CDI will organize its research in three specialty institutes.

  • The Institute for Cancer and Infectious Diseases, led by Dr. David Perlin: “This institute will become a national and global leader for improving patient outcomes through science-based personalized medicine,” Garrett said.
  • The Institute for Multiple Myeloma, led by Dr. David Siegel: “(It) will transform the treatment of patients with multiple myeloma by integrating our extensive clinical expertise and research contributions with ongoing basic and translational research,” Garrett said. “We’ll build our networks program, one of the world’s largest, with more than 2,000 patients diagnosed with multiple myeloma on active therapy today.”
  • The Institute for Regenerative Medicine: “We’ll offer novel solutions to heal damaged tissues and organs and provide hope to restore health for patients with conditions that today cannot by treated,” Garrett said. “Groundbreaking research shows the promise or reversing progression of diseases.”

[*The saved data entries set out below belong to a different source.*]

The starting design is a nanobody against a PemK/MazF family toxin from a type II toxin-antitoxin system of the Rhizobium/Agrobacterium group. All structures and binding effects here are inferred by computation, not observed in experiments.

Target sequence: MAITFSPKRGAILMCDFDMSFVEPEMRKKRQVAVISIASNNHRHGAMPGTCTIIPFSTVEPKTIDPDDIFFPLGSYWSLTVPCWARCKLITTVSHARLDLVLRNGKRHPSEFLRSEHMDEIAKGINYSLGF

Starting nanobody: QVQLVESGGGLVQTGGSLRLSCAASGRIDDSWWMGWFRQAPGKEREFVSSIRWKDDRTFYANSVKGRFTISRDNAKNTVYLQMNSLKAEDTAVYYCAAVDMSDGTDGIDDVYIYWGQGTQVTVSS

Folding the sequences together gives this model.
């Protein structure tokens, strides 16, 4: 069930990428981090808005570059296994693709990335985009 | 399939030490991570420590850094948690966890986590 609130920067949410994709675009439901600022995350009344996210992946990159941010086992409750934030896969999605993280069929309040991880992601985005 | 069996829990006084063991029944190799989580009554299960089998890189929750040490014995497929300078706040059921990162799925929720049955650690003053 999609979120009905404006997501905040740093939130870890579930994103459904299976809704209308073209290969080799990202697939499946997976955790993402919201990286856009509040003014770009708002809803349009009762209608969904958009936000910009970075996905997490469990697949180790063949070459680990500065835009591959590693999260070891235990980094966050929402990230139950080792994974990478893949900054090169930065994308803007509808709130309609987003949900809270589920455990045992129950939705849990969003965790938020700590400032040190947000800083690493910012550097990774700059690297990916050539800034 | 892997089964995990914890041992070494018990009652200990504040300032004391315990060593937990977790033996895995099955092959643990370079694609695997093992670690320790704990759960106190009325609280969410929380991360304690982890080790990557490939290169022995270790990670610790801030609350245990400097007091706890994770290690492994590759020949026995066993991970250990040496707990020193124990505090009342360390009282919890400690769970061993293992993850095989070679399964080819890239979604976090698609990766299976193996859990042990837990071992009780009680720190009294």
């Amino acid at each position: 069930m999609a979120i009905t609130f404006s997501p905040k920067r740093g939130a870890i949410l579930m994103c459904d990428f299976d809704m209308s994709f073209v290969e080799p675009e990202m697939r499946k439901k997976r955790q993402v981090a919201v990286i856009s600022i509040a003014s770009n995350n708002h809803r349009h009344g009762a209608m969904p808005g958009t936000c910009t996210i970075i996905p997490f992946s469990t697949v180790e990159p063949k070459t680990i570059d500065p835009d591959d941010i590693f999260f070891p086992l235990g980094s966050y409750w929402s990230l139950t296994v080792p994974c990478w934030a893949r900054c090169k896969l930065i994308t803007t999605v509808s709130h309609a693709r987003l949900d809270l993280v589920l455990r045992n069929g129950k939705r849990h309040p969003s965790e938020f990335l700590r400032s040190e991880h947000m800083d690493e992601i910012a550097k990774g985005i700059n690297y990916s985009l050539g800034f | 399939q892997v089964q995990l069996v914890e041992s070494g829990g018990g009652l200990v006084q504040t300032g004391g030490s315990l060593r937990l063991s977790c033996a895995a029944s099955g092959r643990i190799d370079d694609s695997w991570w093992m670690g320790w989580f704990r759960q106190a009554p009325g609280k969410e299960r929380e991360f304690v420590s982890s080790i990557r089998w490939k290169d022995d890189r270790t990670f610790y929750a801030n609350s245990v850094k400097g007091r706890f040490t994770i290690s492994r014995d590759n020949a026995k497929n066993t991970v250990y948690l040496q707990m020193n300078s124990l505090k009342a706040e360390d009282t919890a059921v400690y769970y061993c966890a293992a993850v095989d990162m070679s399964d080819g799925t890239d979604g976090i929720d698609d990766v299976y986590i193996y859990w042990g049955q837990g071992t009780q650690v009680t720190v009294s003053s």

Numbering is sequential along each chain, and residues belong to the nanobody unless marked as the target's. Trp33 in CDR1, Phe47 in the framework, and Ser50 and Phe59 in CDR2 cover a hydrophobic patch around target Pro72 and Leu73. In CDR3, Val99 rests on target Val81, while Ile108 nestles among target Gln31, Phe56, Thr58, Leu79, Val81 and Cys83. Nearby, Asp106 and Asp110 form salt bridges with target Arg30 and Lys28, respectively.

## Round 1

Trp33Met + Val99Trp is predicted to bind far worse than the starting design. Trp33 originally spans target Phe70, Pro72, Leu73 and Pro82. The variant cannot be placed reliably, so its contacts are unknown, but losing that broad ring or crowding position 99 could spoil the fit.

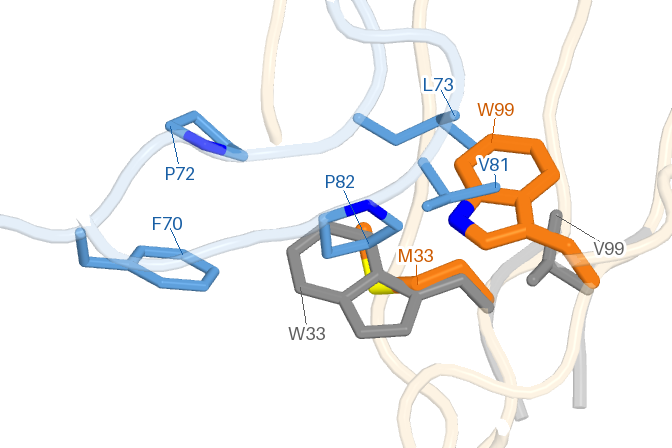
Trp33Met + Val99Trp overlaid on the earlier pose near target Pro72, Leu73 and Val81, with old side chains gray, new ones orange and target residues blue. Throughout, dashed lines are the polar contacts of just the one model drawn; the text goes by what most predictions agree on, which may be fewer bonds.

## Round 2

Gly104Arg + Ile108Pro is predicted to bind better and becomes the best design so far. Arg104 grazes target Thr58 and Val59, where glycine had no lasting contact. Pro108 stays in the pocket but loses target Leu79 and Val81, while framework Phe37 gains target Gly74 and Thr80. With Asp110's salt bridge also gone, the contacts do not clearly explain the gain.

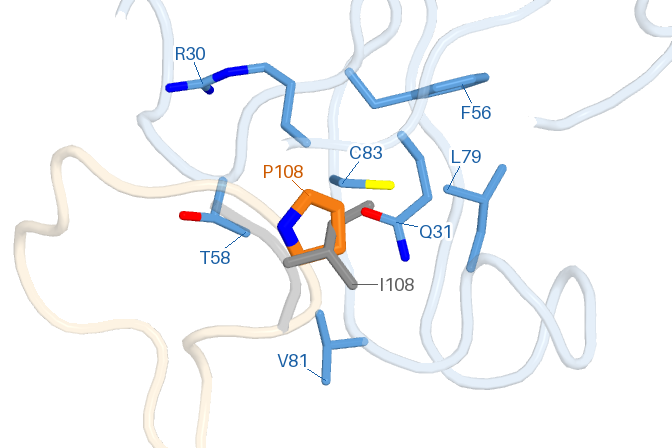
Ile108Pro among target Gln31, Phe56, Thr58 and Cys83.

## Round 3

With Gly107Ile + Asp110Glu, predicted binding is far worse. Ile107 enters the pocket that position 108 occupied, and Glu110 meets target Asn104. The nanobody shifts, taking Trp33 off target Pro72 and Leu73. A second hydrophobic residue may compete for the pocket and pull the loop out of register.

Garrett credited Dr. Andrew Pecora, who recently announced his departure as HMH’s chief innovation officer, for the final institute.

“The fact that history is becoming a reality is due to his perseverance,” Garrett said.

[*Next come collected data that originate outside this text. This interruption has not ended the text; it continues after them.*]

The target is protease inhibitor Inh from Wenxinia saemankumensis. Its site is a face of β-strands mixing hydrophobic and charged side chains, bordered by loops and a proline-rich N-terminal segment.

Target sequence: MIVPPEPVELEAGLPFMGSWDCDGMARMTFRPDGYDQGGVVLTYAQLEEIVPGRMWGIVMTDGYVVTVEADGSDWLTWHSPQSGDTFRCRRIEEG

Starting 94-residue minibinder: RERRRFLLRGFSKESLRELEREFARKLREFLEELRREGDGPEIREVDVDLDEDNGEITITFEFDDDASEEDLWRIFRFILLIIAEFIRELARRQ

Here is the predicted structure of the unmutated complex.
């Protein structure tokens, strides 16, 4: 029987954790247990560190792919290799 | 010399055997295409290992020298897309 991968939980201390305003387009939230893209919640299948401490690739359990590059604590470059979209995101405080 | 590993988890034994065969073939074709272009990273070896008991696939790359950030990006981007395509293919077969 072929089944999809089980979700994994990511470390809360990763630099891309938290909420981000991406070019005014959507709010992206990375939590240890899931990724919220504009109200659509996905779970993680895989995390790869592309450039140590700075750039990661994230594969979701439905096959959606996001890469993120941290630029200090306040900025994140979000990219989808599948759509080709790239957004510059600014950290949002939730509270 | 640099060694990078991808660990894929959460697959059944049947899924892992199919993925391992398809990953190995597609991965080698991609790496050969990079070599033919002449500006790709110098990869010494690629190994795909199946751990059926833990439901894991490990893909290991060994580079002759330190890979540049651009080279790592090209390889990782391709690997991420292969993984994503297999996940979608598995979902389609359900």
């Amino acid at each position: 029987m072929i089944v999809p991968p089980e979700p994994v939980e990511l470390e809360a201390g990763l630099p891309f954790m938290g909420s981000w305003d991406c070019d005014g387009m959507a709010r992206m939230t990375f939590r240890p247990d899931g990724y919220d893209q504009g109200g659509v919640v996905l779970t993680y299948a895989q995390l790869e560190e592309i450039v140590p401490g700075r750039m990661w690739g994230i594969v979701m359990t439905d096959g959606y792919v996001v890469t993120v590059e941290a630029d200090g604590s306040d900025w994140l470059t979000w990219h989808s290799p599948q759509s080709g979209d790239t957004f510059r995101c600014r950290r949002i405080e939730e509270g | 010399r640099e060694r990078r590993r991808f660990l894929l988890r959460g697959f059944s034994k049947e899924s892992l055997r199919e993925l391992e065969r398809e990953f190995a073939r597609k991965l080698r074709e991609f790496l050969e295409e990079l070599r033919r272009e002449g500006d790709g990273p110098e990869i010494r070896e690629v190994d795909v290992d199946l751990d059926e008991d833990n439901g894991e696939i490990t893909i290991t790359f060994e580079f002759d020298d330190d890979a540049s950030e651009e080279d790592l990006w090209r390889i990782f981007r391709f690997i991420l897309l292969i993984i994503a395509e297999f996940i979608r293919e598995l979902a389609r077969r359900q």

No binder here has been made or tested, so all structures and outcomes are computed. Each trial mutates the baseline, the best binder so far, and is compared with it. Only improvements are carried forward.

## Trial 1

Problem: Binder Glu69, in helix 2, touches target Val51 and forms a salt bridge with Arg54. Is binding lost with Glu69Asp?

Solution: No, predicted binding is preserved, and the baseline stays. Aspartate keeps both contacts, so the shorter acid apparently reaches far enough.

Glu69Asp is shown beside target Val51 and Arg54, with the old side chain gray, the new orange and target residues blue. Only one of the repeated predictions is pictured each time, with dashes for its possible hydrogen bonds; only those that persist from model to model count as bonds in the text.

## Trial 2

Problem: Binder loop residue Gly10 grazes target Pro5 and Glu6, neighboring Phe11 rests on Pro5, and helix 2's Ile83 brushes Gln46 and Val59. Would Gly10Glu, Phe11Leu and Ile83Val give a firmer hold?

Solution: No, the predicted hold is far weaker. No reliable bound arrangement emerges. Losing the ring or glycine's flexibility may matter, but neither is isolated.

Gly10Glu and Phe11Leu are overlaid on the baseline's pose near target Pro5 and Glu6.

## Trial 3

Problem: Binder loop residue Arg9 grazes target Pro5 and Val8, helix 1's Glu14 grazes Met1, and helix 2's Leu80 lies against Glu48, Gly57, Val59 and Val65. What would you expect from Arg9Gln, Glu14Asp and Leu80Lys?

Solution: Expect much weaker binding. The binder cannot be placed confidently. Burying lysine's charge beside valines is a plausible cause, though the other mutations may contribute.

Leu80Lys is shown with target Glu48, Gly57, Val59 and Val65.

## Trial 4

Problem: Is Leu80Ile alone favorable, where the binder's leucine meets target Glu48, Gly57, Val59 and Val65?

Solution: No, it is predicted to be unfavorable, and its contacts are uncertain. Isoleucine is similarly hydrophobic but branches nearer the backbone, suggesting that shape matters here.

Pecora returned the compliment.

“Bob and I have been talking about the concept of CDI for over a decade,” he said. “And we had a tall vision. We wanted this place to become synonymous with Silicon Valley, Research Triangle, Bell Labs. And I can go on and on.”

Pecora feels gathering so many top scientists and researchers in one place will lead to breakthroughs of the first order.

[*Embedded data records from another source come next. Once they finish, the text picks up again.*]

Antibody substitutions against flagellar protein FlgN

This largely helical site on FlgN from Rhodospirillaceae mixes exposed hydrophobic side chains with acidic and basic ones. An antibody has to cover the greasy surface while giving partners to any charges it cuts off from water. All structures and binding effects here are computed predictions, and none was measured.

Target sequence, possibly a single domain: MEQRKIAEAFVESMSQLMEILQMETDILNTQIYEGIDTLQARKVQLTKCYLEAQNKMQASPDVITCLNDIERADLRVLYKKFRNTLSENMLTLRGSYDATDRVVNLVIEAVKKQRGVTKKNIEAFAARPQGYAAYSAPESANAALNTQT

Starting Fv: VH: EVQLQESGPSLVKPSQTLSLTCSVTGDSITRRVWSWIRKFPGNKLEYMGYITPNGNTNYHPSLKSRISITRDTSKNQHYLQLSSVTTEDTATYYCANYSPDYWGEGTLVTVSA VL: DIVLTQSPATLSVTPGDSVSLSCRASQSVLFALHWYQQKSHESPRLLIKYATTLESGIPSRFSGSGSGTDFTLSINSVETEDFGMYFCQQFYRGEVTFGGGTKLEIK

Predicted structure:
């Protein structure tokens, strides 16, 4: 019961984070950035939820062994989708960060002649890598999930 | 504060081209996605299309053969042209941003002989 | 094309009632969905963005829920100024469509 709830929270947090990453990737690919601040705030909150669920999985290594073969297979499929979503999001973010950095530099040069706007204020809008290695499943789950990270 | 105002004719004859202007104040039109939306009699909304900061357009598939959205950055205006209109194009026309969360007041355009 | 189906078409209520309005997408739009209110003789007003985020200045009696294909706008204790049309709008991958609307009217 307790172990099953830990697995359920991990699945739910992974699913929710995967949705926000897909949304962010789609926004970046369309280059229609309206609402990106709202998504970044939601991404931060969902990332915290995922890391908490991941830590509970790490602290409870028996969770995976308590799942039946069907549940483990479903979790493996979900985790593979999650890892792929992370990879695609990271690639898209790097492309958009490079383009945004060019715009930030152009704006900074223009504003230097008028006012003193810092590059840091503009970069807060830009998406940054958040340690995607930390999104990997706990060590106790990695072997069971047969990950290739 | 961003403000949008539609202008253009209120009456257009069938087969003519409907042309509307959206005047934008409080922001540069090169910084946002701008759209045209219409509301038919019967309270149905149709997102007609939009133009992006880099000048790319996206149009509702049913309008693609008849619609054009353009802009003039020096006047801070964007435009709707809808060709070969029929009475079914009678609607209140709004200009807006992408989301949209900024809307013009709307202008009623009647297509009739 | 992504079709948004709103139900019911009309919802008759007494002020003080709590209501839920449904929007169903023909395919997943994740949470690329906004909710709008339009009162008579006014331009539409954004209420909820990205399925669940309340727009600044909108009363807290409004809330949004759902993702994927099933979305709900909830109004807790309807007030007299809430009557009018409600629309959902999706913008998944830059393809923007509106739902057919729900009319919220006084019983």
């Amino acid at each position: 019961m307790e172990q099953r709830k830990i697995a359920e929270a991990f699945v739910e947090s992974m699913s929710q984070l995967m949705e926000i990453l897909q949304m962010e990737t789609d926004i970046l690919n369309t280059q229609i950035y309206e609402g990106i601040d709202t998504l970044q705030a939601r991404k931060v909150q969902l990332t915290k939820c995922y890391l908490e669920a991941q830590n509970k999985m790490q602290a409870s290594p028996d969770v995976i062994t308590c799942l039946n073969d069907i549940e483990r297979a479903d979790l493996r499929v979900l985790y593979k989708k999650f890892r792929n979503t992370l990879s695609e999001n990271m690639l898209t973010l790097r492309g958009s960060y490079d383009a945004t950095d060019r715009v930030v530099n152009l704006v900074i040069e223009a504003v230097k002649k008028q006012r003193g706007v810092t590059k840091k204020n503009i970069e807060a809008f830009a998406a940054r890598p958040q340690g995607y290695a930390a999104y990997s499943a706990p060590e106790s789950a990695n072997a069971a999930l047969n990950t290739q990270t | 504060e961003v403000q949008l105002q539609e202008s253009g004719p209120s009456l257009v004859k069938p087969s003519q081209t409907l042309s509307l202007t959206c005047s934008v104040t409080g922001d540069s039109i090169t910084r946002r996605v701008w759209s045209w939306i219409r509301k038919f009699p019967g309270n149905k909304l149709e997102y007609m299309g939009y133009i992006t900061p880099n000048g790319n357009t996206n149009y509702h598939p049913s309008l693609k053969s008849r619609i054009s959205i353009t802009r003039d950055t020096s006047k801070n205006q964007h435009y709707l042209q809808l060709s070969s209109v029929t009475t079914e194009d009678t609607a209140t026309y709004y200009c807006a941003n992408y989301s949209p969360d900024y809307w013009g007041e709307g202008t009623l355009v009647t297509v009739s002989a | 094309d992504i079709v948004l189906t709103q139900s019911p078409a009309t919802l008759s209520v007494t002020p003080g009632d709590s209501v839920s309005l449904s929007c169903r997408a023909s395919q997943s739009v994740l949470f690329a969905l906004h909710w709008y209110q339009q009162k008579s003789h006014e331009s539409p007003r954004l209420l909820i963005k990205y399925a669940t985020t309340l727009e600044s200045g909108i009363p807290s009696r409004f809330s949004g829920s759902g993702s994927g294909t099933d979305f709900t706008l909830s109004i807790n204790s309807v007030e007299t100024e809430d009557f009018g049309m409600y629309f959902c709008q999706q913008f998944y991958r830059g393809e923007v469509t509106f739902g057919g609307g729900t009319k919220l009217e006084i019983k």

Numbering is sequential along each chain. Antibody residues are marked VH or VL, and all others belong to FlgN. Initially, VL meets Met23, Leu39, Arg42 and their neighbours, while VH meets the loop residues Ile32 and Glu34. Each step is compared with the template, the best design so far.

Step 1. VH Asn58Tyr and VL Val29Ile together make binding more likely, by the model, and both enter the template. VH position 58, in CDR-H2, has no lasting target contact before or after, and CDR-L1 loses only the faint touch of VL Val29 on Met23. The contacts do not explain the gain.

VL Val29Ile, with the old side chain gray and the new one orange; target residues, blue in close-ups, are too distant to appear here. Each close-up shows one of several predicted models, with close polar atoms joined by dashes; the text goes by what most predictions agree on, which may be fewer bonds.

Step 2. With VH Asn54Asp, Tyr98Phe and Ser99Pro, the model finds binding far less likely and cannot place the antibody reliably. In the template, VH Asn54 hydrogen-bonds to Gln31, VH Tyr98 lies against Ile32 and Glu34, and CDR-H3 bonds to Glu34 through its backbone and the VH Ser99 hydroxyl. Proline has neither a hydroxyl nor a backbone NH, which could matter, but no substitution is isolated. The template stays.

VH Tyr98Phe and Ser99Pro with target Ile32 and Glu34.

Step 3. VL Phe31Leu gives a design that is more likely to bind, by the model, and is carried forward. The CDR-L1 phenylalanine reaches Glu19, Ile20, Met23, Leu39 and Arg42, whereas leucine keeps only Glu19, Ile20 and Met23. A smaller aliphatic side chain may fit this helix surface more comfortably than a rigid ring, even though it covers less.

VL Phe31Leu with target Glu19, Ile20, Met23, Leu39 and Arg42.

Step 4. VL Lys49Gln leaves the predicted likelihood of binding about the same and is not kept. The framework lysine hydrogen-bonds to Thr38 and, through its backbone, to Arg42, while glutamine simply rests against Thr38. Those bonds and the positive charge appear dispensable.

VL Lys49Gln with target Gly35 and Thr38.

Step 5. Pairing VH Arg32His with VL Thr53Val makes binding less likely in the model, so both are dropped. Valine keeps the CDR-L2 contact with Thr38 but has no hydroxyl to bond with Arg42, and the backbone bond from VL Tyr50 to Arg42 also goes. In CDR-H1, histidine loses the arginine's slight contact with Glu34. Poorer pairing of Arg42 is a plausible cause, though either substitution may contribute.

“In the last five years, we have learned more as a species than what we learned in the last 50 years,” he said. “It’s hard to imagine. And very soon, three fields of science — material science … computational science … and life science, particularly stem cell research and gene editing — are all going to come together into some amazing focal point that is truly going to change the human experience.”

Perlin, the chief scientific officer at CDI, said improving the human experience is at the heart of the center.

“The CDI was really created to capture the renaissance of science and make it work for patients with cancer and infectious diseases, whether they are acute or chronic diseases,” he said. “That is our goal.”

Perlin estimated CDI is approximately 75 percent staffed.

“We’re off to a fast start,” he said. “We’ve recruited 13 faculty members, we have more than 80 grants and contracts, we have 18 grants from the NIH, but there’s a lot more to come.

“By the end of this year, we’ll have 15 or 16 laboratories in place, perhaps 100 scientists working toward a common goal.”

That goal: improving patient outcomes.

“That’s what it’s all about,” he said. “We will, along the way, generate lots of grants, lots of outstanding papers, we will generate patients and products, but, at the end of the day, it has to be: Are we improving patient outcomes? That has to be the metric that guides us. And it will.

“For too long, the medical profession has accepted that we diagnosed patients with cancer too late, that therapies are not quite effective enough and certain people will relapse, that infections that could be treated with antibiotics will become resistant, and we say (to) patients with debilitating diseases, there’s not much we can do. We have to change that thinking.”

That’s what CDI is all about, Perlin said.

“We seek a new medical paradigm,” he said. “That that sort of thinking is not acceptable, that we have to bring science to the table and overcome all of these challenges. That’s our goal. That is our mission. The CDI will be a force for change. And we will bring world-class translational research, together in the Hackensack Meridian Health environment, to affect this change.”